### Required action:
For the string "model", find every matching line in the records and copy it.

### Exercise input:
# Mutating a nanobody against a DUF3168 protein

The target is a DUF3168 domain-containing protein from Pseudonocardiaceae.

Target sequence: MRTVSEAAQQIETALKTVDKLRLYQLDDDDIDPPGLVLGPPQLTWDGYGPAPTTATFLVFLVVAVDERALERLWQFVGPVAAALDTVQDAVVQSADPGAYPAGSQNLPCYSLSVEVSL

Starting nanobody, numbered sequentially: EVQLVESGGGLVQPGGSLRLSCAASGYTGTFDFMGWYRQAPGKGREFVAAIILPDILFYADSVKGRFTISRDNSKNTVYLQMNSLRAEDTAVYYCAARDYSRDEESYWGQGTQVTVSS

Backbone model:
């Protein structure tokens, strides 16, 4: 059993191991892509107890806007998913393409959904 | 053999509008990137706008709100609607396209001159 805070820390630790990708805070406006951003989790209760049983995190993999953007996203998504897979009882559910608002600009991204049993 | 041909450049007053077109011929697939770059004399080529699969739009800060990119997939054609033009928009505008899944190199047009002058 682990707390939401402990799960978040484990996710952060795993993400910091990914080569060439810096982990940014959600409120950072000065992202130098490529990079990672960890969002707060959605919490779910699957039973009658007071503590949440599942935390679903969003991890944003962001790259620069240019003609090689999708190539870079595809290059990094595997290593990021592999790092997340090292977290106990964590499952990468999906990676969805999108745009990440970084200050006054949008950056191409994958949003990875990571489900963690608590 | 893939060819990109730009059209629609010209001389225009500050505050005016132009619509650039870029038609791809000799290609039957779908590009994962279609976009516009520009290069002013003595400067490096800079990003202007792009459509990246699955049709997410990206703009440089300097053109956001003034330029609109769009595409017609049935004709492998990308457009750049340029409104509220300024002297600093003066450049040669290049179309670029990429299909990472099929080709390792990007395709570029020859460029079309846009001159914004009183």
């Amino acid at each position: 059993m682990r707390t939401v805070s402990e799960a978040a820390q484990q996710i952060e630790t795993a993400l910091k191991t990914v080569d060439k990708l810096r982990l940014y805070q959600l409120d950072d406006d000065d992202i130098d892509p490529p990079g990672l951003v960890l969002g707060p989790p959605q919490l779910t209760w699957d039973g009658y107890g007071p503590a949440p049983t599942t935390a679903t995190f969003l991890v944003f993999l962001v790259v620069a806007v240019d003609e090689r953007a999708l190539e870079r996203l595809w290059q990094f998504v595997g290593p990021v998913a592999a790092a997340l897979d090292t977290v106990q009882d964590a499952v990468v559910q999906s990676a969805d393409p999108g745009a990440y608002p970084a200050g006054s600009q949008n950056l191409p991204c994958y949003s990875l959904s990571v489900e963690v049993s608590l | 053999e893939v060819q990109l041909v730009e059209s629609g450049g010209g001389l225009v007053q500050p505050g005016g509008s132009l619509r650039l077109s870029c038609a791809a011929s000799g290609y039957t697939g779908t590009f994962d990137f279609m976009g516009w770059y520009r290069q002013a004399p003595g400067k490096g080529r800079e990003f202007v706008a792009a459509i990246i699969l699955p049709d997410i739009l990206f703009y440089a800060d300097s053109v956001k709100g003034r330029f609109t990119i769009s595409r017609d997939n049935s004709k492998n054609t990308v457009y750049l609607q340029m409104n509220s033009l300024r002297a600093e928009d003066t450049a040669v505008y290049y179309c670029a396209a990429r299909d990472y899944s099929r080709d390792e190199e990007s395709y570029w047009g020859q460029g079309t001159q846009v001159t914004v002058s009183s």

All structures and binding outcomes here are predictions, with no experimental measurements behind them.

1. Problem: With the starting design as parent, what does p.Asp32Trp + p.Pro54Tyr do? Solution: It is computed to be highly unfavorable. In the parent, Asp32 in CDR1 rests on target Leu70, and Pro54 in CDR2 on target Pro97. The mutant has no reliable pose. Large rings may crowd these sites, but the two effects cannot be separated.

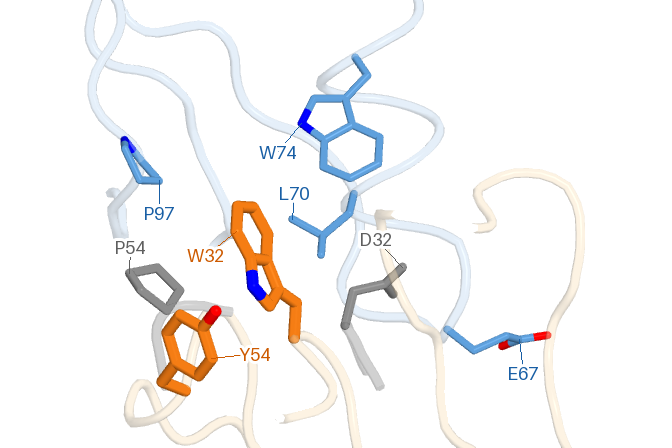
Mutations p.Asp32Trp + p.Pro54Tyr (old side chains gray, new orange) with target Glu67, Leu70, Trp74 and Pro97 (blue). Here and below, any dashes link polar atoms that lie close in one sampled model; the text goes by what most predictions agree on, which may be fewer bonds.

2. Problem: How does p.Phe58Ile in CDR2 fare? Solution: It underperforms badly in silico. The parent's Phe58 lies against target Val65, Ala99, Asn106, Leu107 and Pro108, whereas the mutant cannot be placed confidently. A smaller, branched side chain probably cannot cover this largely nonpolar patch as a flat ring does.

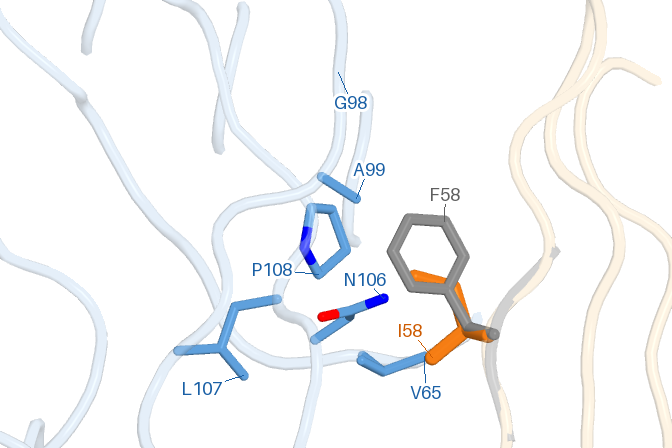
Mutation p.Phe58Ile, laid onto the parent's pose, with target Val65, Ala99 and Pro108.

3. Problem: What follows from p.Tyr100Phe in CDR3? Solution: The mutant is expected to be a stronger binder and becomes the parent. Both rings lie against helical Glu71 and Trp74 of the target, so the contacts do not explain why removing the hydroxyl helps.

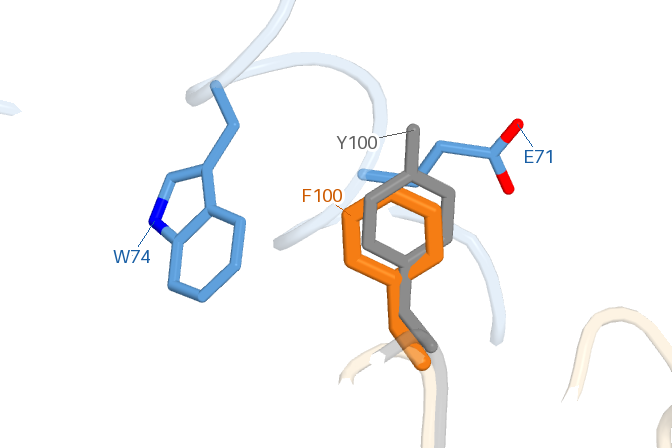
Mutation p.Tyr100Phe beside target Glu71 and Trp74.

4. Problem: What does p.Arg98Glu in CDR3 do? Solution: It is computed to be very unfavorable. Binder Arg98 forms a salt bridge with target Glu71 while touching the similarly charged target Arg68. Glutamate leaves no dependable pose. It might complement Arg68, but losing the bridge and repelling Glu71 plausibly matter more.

### Written answer:
Backbone model:
Mutations p.Asp32Trp + p.Pro54Tyr (old side chains gray, new orange) with target Glu67, Leu70, Trp74 and Pro97 (blue). Here and below, any dashes link polar atoms that lie close in one sampled model; the text goes by what most predictions agree on, which may be fewer bonds.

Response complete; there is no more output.